At each turnout, he stopped and looked around for signs of an accident " skidmarks or a break in the brush that covers the steep embankment down to Clear Creek Road.
The first pass was hindered by a thick fog, he said. On his second, he encountered the same drifting obstacle, but he could see that the cloud was lifting.
On his third and decided final journey back toward Carson City, the view had cleared and Santi again stopped at each turnout and looked over the side of the road.
"And as I looked down into the canyon I saw what could have been a shiny wheel. Then I saw a tree that was damaged halfway down. Then I spotted what looked like an overturned vehicle," he said.
Memorizing the landscape, Santi raced down the hill and turned onto Clear Creek Road. He checked his odometer and drove until he reached what he remembered.
"I parked and I started walking. I still couldn't find him, and I was going back to my vehicle," he said.
But a silhouette in the dense tangle of aspen branches and sage brush caught his eye.
Santi hunched down on his hands and knees and began crawling, moving branches aside.
There, on its roof, three miles up Clear Creek Road and 36 hours after Duncan was last seen, Santi found his friend's truck.
Duncan, 65, was lying on the inside roof of the overturned Jeep Cherokee. He was alive.According to Nevada Highway Patrol Trooper Chuck Allen, Duncan lost control of his vehicle two miles west of Highway 395.
The Jeep ran off the side of the road and rolled down the embankment, resting on its roof 250 feet from the highway above.
His seatbelt saved him, the trooper said.
"Mr.
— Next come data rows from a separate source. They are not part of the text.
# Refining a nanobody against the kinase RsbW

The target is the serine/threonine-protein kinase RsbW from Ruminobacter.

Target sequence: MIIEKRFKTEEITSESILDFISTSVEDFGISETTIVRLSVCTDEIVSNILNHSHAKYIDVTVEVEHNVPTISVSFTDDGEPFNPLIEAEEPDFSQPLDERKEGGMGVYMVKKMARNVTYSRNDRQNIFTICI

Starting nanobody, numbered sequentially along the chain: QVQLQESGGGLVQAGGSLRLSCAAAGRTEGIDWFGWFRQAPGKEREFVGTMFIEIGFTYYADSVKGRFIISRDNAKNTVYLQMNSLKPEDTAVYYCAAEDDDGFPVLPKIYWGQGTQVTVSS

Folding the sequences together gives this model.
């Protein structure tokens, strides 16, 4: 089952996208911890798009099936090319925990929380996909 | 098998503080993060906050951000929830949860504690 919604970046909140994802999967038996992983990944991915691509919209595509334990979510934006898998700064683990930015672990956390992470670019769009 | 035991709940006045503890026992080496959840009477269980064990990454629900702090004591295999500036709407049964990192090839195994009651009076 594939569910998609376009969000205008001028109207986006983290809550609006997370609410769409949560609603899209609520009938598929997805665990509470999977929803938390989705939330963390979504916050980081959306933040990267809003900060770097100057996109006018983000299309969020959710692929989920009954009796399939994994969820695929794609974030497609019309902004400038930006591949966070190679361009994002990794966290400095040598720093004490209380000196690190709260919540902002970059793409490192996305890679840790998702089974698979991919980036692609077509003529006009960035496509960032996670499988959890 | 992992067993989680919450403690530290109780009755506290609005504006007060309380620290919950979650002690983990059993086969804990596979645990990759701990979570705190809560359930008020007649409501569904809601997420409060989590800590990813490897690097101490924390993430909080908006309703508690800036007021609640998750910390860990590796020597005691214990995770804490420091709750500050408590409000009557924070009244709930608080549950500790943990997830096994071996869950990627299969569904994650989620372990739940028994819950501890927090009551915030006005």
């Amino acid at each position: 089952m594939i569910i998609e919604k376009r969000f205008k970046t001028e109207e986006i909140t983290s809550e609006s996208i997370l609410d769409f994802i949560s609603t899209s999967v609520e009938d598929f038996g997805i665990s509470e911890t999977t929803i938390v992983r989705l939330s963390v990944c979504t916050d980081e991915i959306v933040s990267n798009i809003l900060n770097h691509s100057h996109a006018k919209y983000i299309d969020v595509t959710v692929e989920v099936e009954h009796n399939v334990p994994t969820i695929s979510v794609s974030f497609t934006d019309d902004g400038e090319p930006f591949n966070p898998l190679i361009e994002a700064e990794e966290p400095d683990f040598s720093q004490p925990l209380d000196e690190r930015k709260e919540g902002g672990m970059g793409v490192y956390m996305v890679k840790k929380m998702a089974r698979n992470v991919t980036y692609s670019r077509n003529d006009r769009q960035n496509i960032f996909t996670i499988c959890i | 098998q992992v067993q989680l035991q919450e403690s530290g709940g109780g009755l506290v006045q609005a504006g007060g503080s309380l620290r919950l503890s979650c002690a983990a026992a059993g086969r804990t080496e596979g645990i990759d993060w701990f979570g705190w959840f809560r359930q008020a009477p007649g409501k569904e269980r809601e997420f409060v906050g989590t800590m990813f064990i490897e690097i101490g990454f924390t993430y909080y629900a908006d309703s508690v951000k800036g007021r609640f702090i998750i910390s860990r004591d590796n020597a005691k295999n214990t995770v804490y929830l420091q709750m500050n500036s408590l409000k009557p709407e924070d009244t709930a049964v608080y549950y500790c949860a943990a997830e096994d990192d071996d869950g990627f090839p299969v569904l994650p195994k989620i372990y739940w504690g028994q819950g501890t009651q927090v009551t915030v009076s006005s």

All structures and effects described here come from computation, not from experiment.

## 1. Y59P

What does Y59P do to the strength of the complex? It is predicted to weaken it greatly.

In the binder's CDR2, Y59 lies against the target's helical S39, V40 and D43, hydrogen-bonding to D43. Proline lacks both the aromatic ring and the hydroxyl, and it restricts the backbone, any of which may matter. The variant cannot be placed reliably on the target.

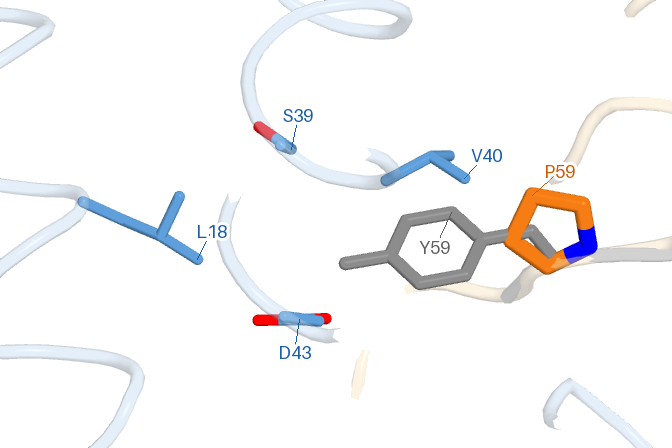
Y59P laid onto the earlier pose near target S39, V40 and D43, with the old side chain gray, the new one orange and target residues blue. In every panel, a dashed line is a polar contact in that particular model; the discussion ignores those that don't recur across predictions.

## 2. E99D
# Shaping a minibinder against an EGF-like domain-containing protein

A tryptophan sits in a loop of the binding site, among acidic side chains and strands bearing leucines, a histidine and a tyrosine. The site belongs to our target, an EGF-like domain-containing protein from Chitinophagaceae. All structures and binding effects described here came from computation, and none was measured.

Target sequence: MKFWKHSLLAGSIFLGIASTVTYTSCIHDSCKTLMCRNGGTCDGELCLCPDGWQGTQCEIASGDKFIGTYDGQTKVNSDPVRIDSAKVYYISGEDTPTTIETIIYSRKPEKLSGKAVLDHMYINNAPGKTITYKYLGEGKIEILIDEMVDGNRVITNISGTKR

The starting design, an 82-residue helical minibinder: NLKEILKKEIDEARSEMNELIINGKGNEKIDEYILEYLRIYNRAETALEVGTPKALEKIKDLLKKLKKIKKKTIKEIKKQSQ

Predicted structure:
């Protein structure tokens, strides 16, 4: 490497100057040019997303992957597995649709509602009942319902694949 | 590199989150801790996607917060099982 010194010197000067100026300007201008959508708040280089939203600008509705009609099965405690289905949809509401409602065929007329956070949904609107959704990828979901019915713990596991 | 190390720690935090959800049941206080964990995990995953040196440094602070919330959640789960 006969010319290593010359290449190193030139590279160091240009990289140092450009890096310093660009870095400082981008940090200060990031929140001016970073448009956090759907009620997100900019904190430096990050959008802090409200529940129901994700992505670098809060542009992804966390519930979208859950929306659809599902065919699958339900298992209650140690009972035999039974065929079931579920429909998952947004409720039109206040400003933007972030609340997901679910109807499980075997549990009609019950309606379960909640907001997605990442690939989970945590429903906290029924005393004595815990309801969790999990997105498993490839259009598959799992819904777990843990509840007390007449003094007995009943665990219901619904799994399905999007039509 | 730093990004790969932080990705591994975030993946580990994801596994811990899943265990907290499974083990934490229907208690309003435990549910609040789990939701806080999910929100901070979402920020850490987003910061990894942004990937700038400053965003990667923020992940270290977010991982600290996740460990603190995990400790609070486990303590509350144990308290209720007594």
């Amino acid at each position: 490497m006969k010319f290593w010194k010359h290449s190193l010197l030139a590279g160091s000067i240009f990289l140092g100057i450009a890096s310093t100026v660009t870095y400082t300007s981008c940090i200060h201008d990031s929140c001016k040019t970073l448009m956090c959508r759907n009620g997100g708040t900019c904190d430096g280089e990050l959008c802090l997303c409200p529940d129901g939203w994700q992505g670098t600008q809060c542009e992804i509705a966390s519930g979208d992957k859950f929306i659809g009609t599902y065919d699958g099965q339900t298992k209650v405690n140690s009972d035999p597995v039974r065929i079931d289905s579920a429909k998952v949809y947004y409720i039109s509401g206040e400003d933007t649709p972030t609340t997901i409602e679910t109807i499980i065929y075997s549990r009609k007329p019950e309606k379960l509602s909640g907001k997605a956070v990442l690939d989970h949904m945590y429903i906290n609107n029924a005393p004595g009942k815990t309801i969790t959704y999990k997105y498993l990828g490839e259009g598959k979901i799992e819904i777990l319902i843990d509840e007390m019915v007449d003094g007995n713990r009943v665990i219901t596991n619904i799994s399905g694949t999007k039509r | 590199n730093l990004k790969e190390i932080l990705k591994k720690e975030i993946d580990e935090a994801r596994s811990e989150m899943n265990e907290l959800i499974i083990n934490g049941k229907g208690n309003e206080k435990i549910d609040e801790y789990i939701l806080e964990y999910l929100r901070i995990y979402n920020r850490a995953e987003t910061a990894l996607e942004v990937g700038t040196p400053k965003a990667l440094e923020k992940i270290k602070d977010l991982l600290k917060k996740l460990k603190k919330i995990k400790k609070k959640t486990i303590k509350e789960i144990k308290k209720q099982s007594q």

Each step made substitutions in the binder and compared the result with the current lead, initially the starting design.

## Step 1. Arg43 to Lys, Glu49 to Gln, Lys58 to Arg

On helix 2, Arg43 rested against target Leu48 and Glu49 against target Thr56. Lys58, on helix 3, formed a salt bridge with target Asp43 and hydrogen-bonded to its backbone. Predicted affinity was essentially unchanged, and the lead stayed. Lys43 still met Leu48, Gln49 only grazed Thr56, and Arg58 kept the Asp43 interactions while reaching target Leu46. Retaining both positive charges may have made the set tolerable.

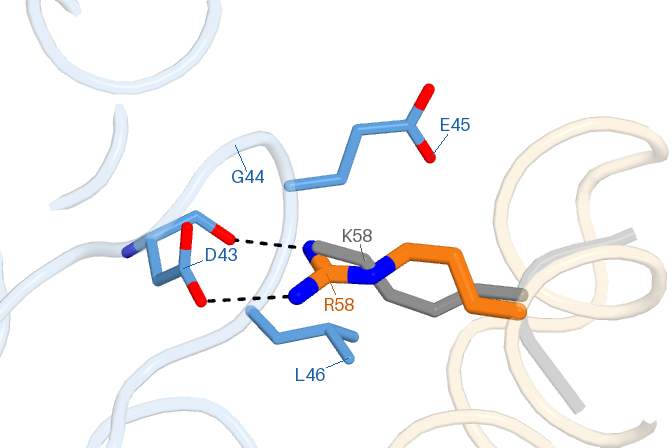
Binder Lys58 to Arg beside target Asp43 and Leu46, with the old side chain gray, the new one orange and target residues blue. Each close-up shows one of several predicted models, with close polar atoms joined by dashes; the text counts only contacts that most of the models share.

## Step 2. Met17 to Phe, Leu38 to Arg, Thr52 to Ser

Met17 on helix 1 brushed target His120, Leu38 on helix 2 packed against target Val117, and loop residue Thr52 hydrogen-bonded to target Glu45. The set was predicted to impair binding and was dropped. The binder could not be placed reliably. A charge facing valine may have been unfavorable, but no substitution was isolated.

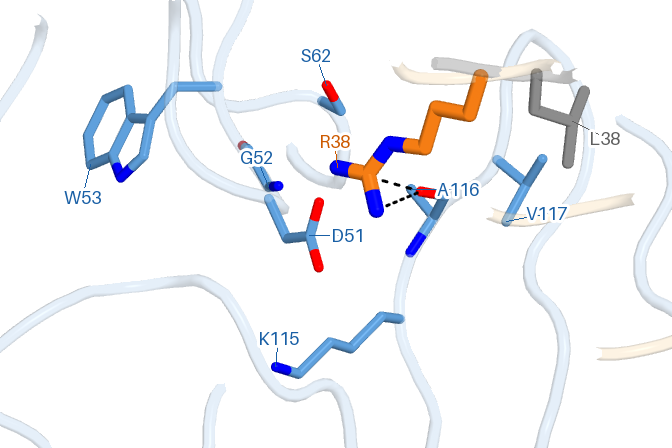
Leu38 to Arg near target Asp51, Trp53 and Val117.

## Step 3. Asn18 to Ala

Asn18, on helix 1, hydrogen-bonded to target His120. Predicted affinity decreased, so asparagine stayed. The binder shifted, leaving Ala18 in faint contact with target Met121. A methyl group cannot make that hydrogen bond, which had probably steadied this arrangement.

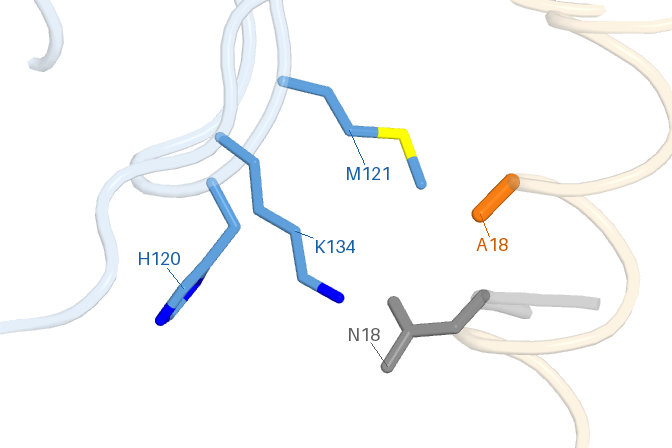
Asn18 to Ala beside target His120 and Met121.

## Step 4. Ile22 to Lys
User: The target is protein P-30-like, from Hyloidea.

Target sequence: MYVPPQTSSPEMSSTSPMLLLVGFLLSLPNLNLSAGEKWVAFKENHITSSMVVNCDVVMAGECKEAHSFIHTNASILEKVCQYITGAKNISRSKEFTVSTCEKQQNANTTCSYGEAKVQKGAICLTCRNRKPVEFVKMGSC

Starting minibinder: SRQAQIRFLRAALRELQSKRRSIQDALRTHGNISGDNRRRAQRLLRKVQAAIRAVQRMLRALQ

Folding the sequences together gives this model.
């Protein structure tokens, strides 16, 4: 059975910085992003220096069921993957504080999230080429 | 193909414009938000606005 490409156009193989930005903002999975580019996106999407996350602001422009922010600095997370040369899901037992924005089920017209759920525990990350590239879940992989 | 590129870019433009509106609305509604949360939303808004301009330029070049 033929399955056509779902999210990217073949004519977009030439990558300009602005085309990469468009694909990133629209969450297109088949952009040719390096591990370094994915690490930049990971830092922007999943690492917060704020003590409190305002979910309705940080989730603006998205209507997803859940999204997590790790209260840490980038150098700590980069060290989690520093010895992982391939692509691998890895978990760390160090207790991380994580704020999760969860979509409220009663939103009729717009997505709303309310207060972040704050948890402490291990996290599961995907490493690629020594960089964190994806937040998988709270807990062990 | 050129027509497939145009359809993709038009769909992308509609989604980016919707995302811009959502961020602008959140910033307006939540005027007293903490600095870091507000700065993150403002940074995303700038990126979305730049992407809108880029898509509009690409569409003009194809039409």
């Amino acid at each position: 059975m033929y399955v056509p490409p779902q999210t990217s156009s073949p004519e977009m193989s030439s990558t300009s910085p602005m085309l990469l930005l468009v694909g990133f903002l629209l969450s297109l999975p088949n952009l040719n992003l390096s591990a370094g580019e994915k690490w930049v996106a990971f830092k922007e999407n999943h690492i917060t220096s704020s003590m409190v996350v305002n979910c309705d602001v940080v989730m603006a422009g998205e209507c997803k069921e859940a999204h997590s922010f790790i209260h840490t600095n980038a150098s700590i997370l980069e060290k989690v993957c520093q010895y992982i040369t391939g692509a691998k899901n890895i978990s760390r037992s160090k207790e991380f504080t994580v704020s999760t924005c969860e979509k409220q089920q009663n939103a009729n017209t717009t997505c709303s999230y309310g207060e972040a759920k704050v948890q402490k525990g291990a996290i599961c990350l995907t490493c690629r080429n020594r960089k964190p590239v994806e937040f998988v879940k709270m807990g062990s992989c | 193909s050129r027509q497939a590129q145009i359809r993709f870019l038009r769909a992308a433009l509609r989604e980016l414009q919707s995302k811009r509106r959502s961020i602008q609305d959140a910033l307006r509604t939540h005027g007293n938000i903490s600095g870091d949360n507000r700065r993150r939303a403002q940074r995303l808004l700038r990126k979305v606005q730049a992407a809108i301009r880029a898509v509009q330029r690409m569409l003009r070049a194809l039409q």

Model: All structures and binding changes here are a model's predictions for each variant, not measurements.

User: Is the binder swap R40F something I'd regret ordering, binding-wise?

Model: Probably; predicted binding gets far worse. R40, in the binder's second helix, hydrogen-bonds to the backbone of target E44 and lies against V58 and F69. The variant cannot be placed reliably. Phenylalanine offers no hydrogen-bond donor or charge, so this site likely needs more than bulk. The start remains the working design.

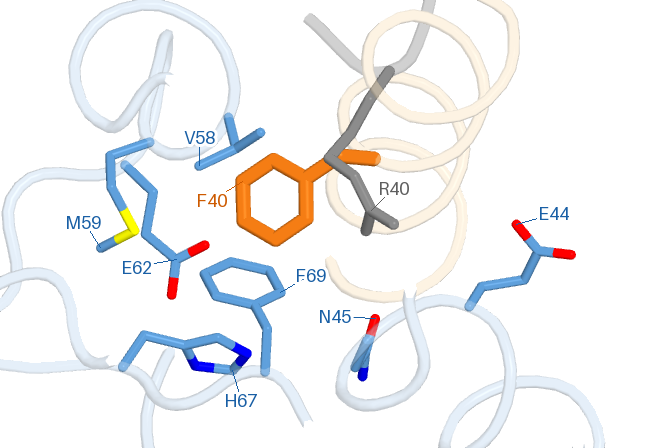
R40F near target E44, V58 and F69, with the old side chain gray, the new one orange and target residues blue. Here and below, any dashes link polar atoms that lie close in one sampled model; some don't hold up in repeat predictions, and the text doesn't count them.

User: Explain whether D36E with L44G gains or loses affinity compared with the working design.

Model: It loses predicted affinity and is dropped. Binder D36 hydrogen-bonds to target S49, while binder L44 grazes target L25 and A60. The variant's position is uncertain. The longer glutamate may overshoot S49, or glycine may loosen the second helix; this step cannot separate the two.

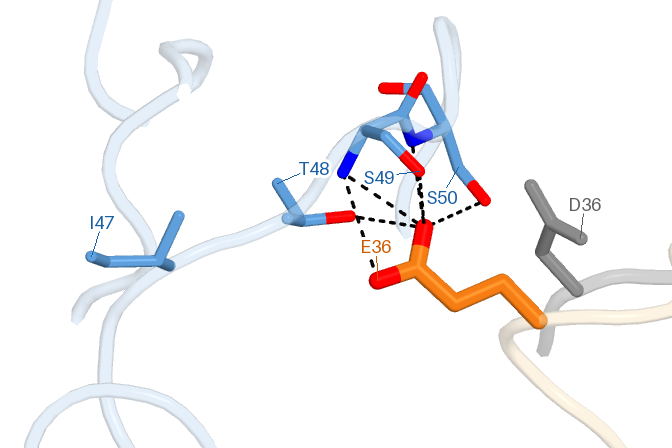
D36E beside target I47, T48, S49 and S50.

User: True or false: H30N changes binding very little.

Duncan was very fortunate not to have sustained more serious injuries or death," said Allen. "Considering all of the factors involved in this crash, this was a very fortunate outcome ... especially on Thanksgiving Day."
Allen said Duncan's injuries were relatively minor " hypothermia, a broken wrist, a black eye.
As paramedics prepared to load Duncan into an ambulance, Santi went up to his friend.
"Lee, it's me Ron Santi. I'll call your family," Santi said grabbing Duncan's hand.Santi said he was sure his friend knew he was there.
"I think he did, because he squeezed my hand," he said.
There was no turkey in the Santi home on Thanksgiving. The turkey cooker was out saving lives. Instead, Santi said, he loaded up the wife and grandkids and took them out to dinner.
Then afterward, he drove up Clear Creek to show his family where he'd found his friend hours before.
"Lee is such a good friend. When my wife had a stroke last year he was the first one to show up at my doorstep with a hot meal," Santi said. "He helped me. This was my way of helping him.
"I don't believe in miracles " but I'll tell you " something told me to get up and go this morning. It was like I had a guide."